Source records:
%%

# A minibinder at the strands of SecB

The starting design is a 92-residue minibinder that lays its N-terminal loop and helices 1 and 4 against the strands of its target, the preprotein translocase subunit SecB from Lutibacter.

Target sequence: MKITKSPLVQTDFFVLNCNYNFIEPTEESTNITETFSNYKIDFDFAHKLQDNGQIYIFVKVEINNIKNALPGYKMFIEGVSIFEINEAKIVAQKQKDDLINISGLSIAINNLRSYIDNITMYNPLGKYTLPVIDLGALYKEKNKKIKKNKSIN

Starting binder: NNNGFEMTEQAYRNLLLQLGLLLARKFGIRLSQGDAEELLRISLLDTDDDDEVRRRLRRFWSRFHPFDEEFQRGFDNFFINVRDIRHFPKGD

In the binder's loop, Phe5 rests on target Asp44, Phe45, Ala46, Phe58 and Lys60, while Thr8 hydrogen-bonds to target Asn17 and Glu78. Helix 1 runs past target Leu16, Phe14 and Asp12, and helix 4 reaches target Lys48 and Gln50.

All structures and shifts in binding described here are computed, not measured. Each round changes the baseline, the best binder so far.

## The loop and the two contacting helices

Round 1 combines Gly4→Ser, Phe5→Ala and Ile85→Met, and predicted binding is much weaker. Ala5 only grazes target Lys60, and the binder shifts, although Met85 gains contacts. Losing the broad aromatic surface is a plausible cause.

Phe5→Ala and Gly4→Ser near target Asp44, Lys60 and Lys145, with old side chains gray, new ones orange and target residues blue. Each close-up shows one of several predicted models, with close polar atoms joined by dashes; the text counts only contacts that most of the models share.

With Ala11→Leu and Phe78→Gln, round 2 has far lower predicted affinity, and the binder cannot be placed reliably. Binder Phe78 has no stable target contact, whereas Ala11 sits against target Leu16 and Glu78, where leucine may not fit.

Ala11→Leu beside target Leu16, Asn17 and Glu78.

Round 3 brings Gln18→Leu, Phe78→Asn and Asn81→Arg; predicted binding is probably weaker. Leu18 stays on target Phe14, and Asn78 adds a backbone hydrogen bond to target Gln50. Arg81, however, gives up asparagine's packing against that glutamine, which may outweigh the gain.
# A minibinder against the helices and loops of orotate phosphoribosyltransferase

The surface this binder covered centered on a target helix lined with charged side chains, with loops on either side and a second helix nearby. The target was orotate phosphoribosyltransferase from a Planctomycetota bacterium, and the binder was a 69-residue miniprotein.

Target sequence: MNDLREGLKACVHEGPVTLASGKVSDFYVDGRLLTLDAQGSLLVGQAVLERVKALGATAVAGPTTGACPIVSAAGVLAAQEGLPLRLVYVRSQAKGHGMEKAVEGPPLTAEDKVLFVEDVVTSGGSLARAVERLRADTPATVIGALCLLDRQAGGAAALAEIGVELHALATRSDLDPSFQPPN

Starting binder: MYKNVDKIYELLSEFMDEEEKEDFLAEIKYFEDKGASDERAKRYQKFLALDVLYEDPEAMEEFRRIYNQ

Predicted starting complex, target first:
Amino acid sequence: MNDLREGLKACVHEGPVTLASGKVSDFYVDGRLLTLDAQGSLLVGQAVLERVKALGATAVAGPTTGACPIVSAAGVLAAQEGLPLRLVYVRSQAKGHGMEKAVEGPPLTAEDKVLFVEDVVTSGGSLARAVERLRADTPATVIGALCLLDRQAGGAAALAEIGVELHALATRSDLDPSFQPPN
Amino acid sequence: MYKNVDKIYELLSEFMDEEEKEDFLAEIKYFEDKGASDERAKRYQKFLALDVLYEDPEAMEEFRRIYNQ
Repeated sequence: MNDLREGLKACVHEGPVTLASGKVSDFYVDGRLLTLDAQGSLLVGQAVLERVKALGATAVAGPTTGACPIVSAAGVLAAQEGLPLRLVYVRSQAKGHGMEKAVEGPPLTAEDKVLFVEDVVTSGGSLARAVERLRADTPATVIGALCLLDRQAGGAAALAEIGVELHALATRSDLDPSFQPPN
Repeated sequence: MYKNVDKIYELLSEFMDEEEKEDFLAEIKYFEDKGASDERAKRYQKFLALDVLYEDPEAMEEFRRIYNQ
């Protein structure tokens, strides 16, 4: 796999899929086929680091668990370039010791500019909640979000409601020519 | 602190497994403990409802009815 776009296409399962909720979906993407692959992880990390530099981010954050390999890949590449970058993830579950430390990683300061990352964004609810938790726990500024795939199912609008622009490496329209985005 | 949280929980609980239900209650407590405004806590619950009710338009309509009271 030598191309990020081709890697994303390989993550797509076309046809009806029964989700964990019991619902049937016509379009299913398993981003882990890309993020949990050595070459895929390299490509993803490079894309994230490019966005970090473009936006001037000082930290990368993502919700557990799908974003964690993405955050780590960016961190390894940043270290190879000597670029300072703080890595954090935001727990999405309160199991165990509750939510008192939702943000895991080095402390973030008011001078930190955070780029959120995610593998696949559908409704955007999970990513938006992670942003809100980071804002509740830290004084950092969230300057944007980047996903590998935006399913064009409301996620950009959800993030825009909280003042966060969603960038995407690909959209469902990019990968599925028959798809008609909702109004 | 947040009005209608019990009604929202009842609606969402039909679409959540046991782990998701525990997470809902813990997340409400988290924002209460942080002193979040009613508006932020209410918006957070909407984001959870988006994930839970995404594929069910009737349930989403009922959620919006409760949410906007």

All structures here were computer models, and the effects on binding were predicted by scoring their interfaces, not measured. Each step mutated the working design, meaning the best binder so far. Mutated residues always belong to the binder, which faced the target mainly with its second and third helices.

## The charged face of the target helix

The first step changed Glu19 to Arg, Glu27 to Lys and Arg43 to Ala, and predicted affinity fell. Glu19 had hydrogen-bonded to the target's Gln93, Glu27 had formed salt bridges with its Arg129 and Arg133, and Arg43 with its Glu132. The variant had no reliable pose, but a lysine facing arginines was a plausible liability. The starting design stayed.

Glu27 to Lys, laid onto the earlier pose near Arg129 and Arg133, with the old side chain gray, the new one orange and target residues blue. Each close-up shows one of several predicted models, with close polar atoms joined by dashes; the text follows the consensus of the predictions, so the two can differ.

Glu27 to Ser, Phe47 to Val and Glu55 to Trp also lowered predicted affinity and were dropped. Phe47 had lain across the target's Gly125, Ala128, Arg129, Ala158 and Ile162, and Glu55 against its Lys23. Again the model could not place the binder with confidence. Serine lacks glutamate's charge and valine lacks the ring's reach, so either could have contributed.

%%

Please reproduce the lines from the line with "Phe5→Ala and Gly4→Ser" to the line with "Round 3 brings", both ends included, exactly as they appear above.

- _Solved exercise_:
Phe5→Ala and Gly4→Ser near target Asp44, Lys60 and Lys145, with old side chains gray, new ones orange and target residues blue. Each close-up shows one of several predicted models, with close polar atoms joined by dashes; the text counts only contacts that most of the models share.

With Ala11→Leu and Phe78→Gln, round 2 has far lower predicted affinity, and the binder cannot be placed reliably. Binder Phe78 has no stable target contact, whereas Ala11 sits against target Leu16 and Glu78, where leucine may not fit.

Ala11→Leu beside target Leu16, Asn17 and Glu78.

Round 3 brings Gln18→Leu, Phe78→Asn and Asn81→Arg; predicted binding is probably weaker. Leu18 stays on target Phe14, and Asn78 adds a backbone hydrogen bond to target Gln50. Arg81, however, gives up asparagine's packing against that glutamine, which may outweigh the gain.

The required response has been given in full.